Items from a data source

=== Begin Enclosure ===

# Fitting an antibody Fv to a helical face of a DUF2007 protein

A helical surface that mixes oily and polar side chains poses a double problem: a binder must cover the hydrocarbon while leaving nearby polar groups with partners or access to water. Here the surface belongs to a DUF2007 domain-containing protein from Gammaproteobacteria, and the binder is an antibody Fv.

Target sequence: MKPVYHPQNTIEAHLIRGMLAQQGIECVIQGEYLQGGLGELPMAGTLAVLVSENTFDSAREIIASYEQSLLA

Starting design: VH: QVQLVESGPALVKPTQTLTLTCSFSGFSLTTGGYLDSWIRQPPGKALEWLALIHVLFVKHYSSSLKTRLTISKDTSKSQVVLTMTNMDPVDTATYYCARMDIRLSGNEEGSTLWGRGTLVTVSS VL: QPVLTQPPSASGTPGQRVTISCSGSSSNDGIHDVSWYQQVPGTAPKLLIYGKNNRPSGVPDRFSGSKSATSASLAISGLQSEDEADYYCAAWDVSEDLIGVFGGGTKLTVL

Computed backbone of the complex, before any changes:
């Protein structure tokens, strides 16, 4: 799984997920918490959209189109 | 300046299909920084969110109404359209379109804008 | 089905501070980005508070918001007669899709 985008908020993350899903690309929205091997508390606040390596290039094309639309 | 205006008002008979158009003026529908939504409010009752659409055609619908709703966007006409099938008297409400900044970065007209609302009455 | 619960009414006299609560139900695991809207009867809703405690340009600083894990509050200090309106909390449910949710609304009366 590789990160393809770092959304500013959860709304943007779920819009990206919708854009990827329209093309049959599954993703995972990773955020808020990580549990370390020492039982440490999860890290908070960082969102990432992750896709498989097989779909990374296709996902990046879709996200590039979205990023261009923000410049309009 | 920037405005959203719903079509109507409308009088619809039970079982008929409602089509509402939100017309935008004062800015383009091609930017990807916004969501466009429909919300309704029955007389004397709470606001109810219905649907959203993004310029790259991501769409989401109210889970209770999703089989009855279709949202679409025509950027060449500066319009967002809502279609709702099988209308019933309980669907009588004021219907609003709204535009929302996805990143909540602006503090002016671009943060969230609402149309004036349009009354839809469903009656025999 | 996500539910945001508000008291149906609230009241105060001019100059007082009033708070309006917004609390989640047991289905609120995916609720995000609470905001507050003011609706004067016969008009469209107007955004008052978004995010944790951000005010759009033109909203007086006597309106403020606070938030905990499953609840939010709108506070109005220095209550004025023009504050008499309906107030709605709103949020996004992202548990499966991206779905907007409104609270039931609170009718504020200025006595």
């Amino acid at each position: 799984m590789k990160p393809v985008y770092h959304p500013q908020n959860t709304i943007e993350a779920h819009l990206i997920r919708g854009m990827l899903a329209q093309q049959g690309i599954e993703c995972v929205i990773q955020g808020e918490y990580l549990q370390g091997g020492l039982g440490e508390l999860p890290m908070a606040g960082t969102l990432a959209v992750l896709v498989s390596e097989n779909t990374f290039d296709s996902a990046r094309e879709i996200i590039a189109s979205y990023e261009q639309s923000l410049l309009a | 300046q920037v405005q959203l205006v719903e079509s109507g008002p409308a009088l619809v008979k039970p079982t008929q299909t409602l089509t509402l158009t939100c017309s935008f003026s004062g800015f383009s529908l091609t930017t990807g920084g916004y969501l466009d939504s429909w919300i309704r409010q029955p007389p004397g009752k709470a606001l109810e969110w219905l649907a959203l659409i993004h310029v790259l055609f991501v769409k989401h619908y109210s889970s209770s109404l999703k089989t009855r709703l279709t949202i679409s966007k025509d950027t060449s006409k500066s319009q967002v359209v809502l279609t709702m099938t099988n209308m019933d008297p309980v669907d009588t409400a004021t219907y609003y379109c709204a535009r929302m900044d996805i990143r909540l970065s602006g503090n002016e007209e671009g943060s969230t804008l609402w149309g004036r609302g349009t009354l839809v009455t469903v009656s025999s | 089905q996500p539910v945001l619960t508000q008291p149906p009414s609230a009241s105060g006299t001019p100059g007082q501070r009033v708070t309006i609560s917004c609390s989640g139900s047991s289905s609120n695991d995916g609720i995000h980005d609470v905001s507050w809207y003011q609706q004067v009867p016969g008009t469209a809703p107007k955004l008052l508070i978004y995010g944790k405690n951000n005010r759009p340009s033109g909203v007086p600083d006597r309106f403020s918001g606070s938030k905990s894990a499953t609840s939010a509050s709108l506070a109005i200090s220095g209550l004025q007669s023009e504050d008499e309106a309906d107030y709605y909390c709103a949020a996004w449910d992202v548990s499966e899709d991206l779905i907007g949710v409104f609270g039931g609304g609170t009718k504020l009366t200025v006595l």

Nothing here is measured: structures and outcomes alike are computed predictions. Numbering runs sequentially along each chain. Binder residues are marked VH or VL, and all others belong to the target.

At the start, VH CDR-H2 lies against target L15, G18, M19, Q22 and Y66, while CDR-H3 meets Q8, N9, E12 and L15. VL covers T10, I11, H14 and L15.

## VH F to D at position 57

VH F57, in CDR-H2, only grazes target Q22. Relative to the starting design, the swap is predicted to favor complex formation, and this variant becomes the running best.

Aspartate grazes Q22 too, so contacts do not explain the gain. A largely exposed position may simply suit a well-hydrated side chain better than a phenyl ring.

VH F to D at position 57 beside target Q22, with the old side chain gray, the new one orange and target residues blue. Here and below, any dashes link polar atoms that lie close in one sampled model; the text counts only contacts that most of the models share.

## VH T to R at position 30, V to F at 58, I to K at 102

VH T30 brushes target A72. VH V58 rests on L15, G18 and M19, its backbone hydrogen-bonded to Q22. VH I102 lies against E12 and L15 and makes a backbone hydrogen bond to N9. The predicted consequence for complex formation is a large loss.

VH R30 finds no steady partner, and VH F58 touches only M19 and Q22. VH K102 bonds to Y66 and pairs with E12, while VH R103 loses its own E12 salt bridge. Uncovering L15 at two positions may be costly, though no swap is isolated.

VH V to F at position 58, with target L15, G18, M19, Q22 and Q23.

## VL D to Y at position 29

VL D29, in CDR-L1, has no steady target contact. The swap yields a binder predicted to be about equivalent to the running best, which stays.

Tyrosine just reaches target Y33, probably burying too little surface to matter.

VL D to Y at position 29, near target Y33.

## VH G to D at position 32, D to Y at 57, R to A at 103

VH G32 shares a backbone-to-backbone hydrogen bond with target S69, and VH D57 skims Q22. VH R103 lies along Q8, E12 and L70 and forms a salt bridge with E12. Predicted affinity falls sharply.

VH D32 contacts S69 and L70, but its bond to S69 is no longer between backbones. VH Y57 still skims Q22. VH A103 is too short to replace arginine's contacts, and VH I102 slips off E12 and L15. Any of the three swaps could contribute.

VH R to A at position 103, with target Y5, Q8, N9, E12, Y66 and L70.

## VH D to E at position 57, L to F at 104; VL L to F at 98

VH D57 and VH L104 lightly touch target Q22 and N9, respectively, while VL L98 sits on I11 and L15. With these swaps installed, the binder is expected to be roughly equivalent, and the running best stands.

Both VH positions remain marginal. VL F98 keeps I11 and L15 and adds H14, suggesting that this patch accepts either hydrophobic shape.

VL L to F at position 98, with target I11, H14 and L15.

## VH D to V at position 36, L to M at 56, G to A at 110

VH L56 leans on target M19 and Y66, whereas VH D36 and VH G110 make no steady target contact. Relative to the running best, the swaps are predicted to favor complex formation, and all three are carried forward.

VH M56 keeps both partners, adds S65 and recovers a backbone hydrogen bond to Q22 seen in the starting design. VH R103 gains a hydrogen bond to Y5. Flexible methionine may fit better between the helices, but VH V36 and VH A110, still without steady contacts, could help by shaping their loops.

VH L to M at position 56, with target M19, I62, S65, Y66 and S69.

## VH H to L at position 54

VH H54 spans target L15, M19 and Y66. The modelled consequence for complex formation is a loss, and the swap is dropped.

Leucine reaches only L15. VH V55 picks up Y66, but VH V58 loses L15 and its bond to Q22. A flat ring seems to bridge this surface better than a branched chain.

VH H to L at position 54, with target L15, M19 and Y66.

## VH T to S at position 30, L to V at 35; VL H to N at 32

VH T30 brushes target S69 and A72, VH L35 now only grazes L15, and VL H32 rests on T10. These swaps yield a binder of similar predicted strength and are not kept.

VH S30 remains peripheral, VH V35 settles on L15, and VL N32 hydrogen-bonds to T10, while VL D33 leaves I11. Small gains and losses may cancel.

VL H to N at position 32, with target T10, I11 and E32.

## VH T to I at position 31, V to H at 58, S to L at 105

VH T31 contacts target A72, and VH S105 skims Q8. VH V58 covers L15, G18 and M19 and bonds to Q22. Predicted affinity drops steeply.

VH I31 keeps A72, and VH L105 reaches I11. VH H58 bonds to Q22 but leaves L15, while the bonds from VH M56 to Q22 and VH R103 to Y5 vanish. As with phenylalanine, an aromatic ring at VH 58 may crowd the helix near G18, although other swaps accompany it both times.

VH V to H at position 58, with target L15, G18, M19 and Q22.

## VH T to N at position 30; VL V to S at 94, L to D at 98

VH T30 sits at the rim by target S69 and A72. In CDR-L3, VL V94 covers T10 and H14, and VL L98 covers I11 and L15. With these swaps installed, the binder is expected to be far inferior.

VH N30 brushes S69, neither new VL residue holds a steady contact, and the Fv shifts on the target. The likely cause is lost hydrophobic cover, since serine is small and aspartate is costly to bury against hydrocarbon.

=== End Enclosure ===
=== Begin Enclosure ===

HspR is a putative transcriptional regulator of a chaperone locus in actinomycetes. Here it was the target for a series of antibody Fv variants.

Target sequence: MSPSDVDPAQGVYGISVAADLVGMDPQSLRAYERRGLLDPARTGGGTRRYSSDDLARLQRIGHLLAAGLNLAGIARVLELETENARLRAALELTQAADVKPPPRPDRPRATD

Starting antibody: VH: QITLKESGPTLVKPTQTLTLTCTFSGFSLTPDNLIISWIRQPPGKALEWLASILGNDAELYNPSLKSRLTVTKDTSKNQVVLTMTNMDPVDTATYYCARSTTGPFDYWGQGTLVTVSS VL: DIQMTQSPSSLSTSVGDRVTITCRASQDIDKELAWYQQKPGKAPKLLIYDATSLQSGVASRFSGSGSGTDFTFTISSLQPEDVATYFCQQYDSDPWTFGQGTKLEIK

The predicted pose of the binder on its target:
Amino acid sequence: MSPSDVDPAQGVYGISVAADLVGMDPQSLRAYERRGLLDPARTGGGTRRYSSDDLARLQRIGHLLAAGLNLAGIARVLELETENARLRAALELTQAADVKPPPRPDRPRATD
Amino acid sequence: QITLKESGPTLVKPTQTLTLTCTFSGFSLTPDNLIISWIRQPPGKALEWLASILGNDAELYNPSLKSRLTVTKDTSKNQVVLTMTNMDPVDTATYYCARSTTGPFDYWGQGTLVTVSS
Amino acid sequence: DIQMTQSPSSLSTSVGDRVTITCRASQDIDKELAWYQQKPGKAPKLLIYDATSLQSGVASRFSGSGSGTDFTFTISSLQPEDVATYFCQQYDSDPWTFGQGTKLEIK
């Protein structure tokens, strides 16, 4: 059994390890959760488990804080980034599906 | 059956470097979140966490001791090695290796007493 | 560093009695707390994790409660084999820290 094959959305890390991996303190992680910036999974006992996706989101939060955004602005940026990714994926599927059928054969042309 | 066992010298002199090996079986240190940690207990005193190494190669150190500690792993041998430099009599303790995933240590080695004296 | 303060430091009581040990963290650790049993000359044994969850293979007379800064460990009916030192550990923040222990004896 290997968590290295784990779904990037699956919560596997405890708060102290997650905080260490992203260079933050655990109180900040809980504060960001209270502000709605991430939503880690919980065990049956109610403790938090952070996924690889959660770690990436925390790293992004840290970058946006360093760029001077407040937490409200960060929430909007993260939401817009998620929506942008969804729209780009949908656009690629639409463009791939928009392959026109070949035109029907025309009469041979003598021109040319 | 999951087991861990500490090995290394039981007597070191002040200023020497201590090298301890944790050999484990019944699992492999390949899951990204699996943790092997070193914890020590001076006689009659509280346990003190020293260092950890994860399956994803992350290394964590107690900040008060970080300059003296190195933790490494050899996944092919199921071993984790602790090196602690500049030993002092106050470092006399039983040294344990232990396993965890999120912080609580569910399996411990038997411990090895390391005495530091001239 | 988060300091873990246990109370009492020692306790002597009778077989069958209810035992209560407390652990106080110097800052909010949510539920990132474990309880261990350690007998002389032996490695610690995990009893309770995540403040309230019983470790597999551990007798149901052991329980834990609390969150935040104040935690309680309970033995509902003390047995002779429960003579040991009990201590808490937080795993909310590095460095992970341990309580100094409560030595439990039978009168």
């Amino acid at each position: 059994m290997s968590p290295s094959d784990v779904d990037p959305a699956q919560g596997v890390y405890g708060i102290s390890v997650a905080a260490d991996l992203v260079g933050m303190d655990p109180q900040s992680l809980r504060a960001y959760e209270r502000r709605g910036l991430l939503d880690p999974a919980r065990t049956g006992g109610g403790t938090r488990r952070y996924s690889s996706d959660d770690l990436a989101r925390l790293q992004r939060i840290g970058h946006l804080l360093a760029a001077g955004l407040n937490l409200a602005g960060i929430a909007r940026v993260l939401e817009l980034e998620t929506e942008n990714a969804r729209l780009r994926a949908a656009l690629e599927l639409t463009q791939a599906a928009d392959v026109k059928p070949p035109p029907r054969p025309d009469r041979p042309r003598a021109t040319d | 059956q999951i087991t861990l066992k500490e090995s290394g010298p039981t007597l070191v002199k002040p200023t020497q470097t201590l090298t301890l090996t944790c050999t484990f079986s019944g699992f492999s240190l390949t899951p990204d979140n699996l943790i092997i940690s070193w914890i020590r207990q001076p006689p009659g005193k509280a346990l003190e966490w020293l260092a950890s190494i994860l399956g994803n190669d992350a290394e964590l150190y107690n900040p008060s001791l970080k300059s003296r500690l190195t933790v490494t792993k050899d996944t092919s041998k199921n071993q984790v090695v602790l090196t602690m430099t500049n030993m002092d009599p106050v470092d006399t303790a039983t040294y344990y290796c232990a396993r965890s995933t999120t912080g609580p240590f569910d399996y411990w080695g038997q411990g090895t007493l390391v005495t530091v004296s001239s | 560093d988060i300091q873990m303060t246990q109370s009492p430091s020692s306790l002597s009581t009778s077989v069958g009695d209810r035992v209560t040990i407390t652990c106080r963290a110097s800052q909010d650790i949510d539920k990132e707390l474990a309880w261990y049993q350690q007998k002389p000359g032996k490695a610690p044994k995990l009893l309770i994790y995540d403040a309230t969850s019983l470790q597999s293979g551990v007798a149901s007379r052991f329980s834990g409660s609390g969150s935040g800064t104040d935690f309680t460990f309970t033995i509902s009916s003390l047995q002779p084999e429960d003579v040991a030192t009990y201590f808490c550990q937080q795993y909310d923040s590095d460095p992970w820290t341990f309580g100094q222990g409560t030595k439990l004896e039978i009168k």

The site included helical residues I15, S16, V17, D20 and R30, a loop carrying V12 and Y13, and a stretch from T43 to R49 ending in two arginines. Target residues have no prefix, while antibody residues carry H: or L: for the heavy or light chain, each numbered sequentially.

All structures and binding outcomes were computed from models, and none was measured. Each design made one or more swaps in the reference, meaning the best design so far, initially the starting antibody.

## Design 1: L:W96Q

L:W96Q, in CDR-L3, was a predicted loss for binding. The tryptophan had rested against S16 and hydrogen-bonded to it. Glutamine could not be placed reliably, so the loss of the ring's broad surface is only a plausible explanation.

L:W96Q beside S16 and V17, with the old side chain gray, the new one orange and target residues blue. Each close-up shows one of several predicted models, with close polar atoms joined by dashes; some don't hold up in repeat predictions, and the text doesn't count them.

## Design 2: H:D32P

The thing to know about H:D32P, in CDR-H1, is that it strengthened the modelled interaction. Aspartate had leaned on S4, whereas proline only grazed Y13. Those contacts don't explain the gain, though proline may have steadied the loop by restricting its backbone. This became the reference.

=== End Enclosure ===

The task —
Output, from the data above, the lines from the line with "VH V to F at" to the line with "## VH D to V" exactly as they stand, both ends included and nothing else.

Solution to this exercise —
VH V to F at position 58, with target L15, G18, M19, Q22 and Q23.

## VL D to Y at position 29

VL D29, in CDR-L1, has no steady target contact. The swap yields a binder predicted to be about equivalent to the running best, which stays.

Tyrosine just reaches target Y33, probably burying too little surface to matter.

VL D to Y at position 29, near target Y33.

## VH G to D at position 32, D to Y at 57, R to A at 103

VH G32 shares a backbone-to-backbone hydrogen bond with target S69, and VH D57 skims Q22. VH R103 lies along Q8, E12 and L70 and forms a salt bridge with E12. Predicted affinity falls sharply.

VH D32 contacts S69 and L70, but its bond to S69 is no longer between backbones. VH Y57 still skims Q22. VH A103 is too short to replace arginine's contacts, and VH I102 slips off E12 and L15. Any of the three swaps could contribute.

VH R to A at position 103, with target Y5, Q8, N9, E12, Y66 and L70.

## VH D to E at position 57, L to F at 104; VL L to F at 98

VH D57 and VH L104 lightly touch target Q22 and N9, respectively, while VL L98 sits on I11 and L15. With these swaps installed, the binder is expected to be roughly equivalent, and the running best stands.

Both VH positions remain marginal. VL F98 keeps I11 and L15 and adds H14, suggesting that this patch accepts either hydrophobic shape.

VL L to F at position 98, with target I11, H14 and L15.

## VH D to V at position 36, L to M at 56, G to A at 110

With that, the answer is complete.